When asked how he did it, he gave the best advice I've ever heard.
He said, "I’ve learned to talk to myself instead of listen to myself."
He continued, "If I listen to myself I hear all the reasons why I should give up. I hear that I'm too tired-too old-too weak to make it. But if I talk to myself I can give myself the encouragement and words I need to hear to keep running and finish the race.”
This story highlights the importance of interjecting positive self-talk. It also aligns with a concept that I call a "quit moment."
Put simply, quit moments are the times when you have the option of quitting, stopping or slowing down. It’s when the voice inside your head is telling you it’s ok to quit. It’s ok to take a break. It’s ok to slow down.
That voice in your head is extremely persuasive. It knows exactly what button to press to make you believe that quitting is in your best interest. Here are some ways it can show up:
Your teammates aren’t working as hard as you so you can ease up.
You just had a really good 2 weeks so you deserve a break.
You’ll never play anyways so why keep working hard?
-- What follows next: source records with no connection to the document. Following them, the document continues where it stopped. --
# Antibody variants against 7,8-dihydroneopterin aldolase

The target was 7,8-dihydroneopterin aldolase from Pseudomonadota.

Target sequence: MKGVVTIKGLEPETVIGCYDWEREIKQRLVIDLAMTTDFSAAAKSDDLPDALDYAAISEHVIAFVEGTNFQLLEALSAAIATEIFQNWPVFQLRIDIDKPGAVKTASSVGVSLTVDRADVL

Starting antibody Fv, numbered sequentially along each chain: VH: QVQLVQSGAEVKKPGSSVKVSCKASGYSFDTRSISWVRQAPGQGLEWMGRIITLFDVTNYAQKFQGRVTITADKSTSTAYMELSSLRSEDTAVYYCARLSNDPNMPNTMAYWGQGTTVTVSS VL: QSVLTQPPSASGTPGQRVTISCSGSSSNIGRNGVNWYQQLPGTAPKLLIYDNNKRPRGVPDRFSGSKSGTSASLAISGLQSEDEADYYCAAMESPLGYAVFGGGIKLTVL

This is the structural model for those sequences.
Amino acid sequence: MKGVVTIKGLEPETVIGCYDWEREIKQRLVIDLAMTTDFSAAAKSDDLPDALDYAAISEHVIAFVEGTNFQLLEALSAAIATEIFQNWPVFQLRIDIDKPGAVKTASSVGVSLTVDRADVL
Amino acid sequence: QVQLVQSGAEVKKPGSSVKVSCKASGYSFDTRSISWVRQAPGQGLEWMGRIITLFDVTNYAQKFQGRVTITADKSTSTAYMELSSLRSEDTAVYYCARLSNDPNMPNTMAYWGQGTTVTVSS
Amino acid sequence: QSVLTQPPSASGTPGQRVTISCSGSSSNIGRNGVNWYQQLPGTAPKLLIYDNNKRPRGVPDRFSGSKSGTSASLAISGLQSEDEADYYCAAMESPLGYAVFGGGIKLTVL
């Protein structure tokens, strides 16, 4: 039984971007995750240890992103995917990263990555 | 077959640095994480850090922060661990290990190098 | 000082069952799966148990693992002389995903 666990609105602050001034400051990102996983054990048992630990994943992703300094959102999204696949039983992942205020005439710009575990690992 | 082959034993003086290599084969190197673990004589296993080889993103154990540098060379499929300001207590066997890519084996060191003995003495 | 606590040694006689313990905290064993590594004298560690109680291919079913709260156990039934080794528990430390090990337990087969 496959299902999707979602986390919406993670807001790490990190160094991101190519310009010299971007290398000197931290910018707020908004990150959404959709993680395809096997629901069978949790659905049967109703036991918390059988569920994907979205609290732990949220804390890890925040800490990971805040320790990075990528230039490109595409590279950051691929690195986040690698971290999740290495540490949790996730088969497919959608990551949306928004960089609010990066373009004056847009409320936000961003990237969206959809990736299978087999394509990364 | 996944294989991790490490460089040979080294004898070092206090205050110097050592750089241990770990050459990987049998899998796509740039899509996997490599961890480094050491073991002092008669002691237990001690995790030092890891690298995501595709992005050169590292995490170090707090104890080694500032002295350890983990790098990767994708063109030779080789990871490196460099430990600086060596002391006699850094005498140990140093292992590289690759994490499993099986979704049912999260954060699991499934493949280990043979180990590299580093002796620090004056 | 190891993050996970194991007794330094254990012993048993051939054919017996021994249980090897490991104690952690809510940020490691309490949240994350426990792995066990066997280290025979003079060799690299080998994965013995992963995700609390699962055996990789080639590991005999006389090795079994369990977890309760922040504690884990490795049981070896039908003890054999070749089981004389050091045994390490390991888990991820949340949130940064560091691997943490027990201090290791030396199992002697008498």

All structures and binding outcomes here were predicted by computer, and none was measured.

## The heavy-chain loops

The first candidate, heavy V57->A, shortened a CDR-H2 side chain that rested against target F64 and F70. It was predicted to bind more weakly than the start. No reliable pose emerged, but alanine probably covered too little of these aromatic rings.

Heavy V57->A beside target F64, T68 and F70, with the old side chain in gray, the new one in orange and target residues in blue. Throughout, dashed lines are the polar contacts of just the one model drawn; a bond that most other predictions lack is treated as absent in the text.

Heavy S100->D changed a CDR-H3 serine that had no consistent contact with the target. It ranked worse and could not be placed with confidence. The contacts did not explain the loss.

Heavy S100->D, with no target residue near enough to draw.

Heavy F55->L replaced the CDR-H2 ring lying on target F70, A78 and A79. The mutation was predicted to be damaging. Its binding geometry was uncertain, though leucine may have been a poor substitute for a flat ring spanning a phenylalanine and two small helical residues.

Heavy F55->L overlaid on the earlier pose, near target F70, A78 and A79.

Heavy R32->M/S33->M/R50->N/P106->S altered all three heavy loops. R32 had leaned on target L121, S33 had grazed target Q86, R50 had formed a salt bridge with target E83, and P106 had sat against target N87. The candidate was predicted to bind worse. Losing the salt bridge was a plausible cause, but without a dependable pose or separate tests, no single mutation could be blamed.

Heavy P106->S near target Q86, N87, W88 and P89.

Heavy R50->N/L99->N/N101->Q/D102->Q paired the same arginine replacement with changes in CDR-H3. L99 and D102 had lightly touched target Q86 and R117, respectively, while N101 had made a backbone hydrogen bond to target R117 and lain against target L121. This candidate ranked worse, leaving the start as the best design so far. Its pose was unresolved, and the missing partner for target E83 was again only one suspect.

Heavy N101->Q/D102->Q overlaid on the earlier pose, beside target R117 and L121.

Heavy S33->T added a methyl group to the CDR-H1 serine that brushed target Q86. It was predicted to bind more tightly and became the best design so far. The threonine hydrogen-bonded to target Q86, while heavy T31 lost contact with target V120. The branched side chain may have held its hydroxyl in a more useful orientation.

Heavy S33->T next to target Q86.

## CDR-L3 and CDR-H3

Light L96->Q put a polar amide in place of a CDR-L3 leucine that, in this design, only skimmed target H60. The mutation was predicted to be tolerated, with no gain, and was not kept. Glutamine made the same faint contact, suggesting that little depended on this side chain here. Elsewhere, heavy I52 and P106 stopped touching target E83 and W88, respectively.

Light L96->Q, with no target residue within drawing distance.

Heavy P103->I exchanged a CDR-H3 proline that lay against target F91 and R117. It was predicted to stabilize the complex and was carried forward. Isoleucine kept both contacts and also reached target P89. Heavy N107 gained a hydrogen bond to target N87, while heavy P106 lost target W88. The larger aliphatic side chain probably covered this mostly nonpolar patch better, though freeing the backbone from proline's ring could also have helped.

Whatever your weakness is, that voice will attack it mercilessly.
Your response to a quit moment is a signal of your mental toughness. Mentally tough athletes are able to face that quit moment and keep moving forward. It’s the ability to ignore the rationalizing voice in your head and interject your own positive message instead. Instead of listening to “you can stop now, you deserve a break,” mentally tough players encourage themselves to keep going with positive self-talk.
Quit moments happen every day. The obvious example is when you’re doing physical conditioning and you’re tired. You're convinced you’ve had enough and it’s ok to stop.
But quit moments can also be more subtle. A common quit moment occurs when you’re writing a paper and it gets frustratingly hard to formulate a sentence. Do you take a quick check on Instagram to soothe that discomfort? Or do you stay focused on the task even though it's difficult?
As coaches, mindfulness training is an effective tool that we can use to help teach our players to overcome quit moments. Mindfulness practice trains the awareness to recognize that a quit moment is just a thought and not an order. Once we recognize it as simply a thought, we have the choice to either listen to it or to interject a positive voice instead.
Suggested Reading: Why Mindfulness Training is Worth your Time.
There’s a conversation that goes on in your head when you think about quitting or slowing down. One voice is rationalizing your quitting, the other tells you to push through the discomfort. Which voice is louder? Which one will you listen to?